[SOURCE INFORMATION Boundary: Start]

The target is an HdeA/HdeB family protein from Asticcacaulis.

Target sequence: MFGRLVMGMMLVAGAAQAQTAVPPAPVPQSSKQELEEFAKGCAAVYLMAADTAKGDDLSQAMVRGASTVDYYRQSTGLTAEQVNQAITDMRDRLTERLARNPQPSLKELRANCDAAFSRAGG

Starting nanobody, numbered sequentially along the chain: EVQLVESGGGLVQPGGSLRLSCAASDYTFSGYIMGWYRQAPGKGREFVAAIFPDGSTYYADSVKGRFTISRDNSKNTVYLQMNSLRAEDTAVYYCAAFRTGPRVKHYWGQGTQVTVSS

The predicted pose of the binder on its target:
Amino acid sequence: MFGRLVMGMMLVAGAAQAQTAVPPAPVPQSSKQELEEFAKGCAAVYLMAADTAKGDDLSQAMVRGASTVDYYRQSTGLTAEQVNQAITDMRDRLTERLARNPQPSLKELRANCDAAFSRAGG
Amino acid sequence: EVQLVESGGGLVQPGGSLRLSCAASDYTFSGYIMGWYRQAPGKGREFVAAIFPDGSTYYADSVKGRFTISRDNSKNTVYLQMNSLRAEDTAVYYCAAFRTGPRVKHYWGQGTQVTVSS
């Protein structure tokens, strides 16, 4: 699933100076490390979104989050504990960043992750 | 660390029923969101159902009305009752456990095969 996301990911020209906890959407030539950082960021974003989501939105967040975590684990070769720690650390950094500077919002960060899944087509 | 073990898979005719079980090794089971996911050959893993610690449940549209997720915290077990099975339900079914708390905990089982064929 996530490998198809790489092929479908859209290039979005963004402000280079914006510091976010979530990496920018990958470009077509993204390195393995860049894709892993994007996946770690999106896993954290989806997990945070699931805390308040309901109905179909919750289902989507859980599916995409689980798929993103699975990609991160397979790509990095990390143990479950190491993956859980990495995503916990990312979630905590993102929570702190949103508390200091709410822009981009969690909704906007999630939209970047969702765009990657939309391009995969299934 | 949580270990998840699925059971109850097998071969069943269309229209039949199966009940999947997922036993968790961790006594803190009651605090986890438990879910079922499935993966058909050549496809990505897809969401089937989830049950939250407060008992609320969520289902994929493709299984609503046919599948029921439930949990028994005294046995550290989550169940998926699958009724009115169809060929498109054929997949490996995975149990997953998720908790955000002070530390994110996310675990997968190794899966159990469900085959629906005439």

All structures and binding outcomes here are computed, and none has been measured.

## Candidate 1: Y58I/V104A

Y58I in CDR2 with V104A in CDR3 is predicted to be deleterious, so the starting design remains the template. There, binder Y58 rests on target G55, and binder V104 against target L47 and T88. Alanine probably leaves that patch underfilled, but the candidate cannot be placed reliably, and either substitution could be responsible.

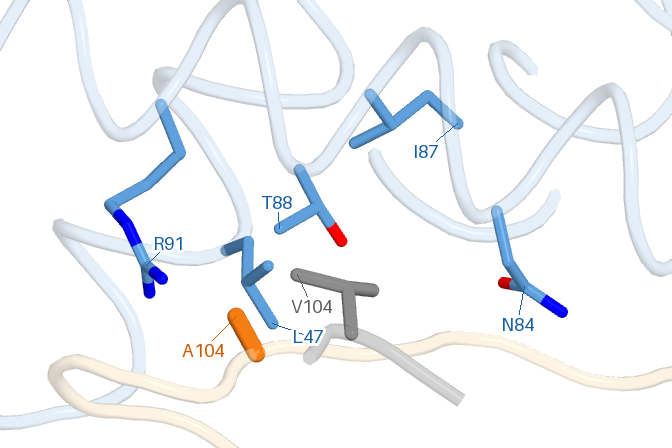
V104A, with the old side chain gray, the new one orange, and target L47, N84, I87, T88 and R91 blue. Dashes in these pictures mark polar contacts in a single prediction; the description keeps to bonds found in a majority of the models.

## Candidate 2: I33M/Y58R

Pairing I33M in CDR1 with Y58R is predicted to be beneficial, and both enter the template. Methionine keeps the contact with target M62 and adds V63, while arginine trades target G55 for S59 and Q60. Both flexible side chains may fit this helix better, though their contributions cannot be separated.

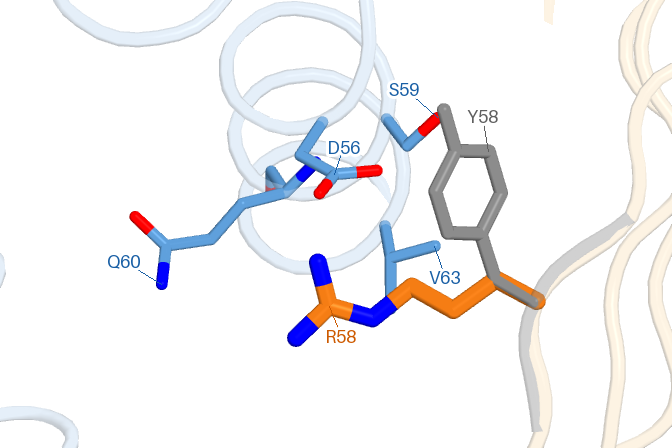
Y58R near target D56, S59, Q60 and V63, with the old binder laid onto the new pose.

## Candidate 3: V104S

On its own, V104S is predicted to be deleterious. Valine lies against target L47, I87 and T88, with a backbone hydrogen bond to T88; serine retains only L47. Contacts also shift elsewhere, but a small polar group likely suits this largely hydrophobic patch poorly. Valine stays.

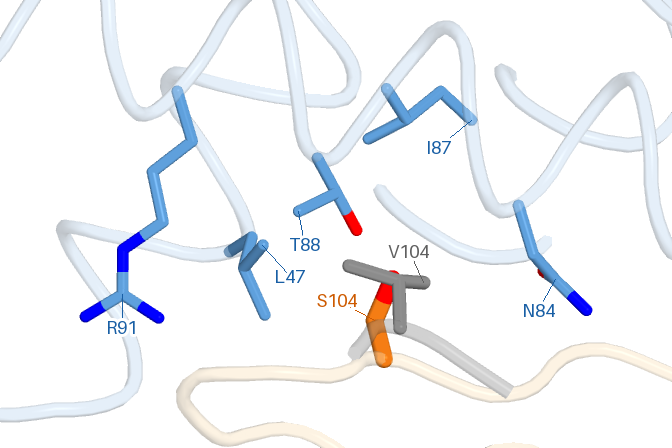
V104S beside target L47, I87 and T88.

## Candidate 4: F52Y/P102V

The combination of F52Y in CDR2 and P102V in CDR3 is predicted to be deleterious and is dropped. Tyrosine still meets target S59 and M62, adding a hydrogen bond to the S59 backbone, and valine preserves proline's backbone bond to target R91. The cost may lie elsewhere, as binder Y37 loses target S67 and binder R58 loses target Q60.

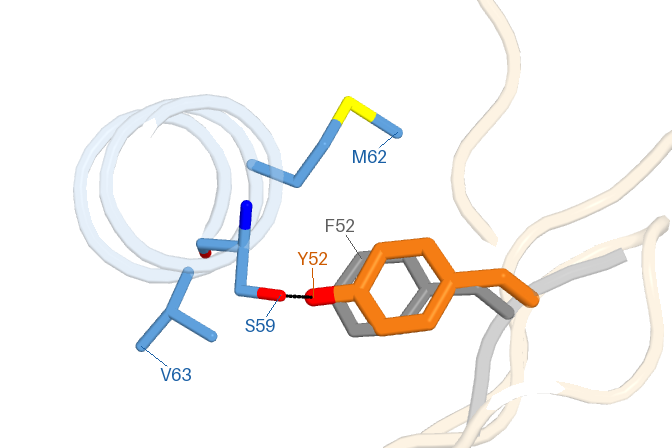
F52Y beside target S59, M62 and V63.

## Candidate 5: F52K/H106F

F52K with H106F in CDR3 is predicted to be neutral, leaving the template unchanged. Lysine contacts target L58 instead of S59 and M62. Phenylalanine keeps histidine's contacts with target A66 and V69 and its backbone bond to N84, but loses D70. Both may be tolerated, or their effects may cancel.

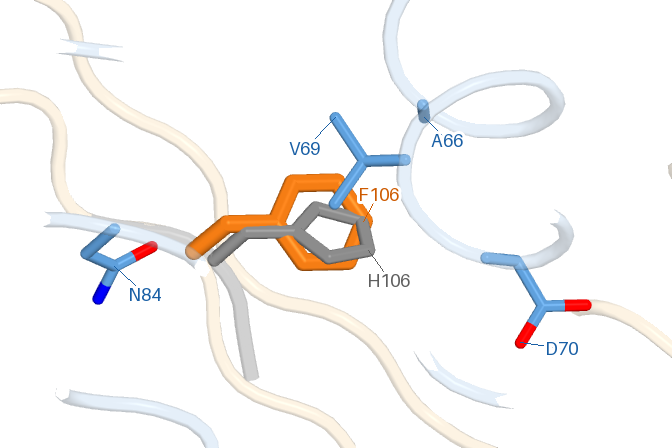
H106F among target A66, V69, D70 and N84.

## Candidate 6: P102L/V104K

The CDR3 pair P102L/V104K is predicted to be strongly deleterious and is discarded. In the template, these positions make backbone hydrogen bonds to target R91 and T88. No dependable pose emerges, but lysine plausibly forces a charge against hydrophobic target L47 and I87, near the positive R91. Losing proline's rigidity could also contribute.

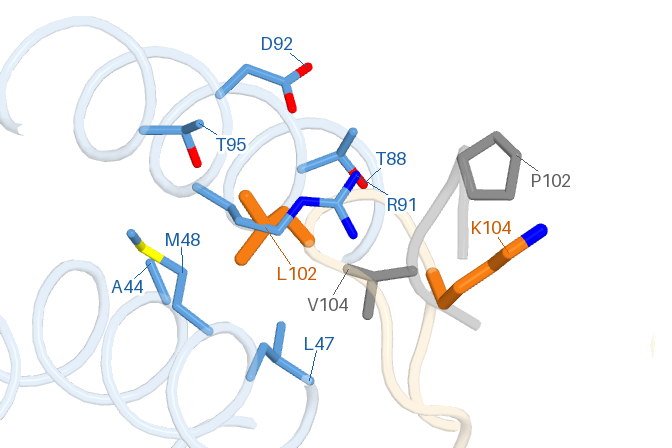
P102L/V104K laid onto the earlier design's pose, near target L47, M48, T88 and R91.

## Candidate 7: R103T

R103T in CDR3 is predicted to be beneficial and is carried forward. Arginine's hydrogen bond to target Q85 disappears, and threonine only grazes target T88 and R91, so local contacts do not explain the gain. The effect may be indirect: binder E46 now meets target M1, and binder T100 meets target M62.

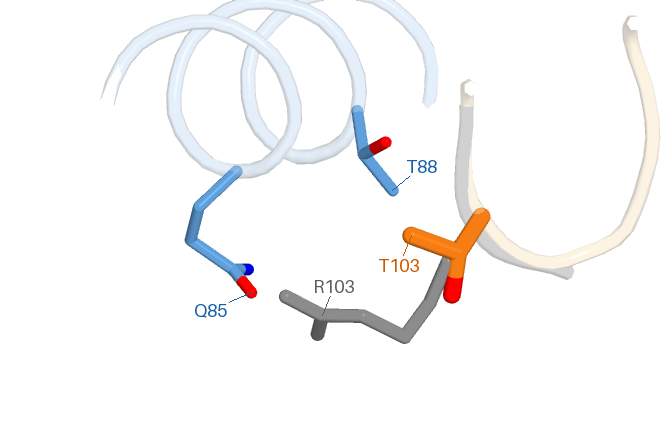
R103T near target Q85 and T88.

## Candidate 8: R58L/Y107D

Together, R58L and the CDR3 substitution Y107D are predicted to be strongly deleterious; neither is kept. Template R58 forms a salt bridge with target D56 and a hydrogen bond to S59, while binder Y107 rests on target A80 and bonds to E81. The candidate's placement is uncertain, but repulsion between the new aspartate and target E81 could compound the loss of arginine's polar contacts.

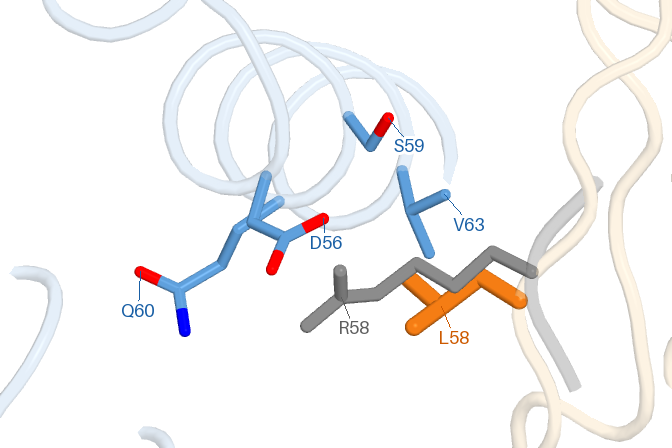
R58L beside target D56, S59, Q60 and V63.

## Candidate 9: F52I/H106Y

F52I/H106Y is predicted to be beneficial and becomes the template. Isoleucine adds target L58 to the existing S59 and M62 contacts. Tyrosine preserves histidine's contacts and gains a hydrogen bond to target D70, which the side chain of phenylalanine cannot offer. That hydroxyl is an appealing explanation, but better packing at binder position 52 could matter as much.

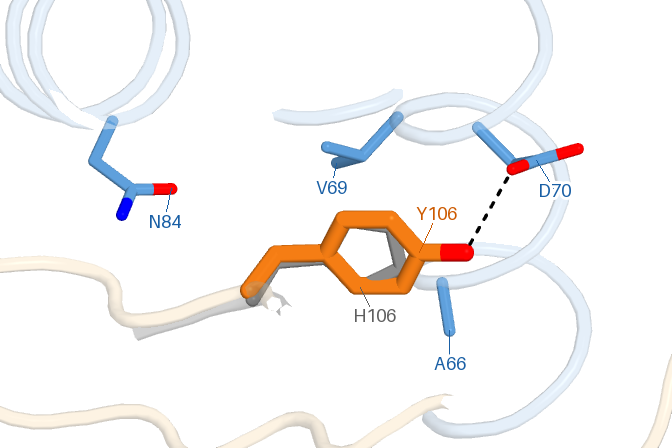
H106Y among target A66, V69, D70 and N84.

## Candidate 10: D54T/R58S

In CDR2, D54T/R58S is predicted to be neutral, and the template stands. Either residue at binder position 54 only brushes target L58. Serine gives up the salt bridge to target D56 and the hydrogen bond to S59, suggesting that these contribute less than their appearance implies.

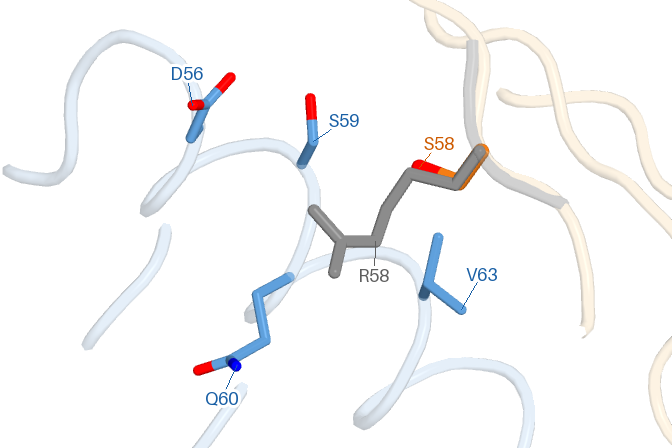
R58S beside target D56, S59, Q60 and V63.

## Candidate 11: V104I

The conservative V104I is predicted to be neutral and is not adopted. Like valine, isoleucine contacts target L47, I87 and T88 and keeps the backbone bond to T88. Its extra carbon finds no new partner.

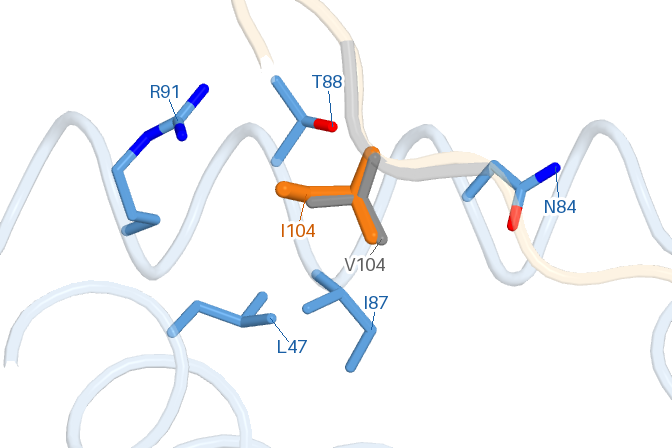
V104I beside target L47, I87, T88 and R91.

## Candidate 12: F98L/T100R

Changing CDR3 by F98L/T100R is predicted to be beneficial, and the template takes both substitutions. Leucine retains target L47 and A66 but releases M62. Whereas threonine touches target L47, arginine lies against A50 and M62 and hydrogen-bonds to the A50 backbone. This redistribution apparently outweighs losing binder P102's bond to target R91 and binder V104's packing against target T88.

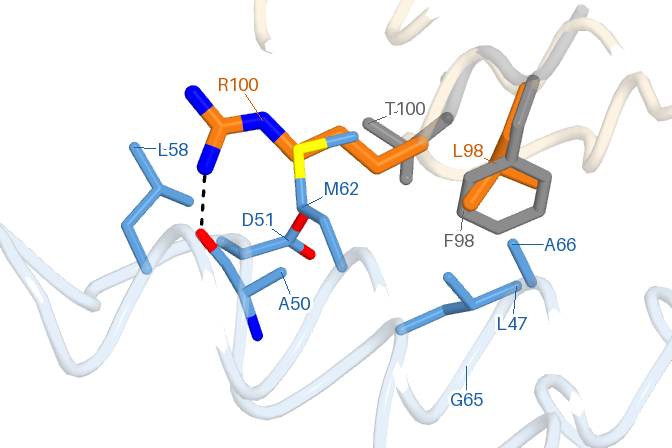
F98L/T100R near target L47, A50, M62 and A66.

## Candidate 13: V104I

[SOURCE INFORMATION Boundary: End]

● **TASK TO COMPLETE**: Set down again, word for word, every line from the one with "Y58R near target" to the one with "F52Y beside target S59, M62 and V63." in the entries above, and omit the pictures.

● **RESPONSE AREA**:
Y58R near target D56, S59, Q60 and V63, with the old binder laid onto the new pose.

## Candidate 3: V104S

On its own, V104S is predicted to be deleterious. Valine lies against target L47, I87 and T88, with a backbone hydrogen bond to T88; serine retains only L47. Contacts also shift elsewhere, but a small polar group likely suits this largely hydrophobic patch poorly. Valine stays.

V104S beside target L47, I87 and T88.

## Candidate 4: F52Y/P102V

The combination of F52Y in CDR2 and P102V in CDR3 is predicted to be deleterious and is dropped. Tyrosine still meets target S59 and M62, adding a hydrogen bond to the S59 backbone, and valine preserves proline's backbone bond to target R91. The cost may lie elsewhere, as binder Y37 loses target S67 and binder R58 loses target Q60.

F52Y beside target S59, M62 and V63.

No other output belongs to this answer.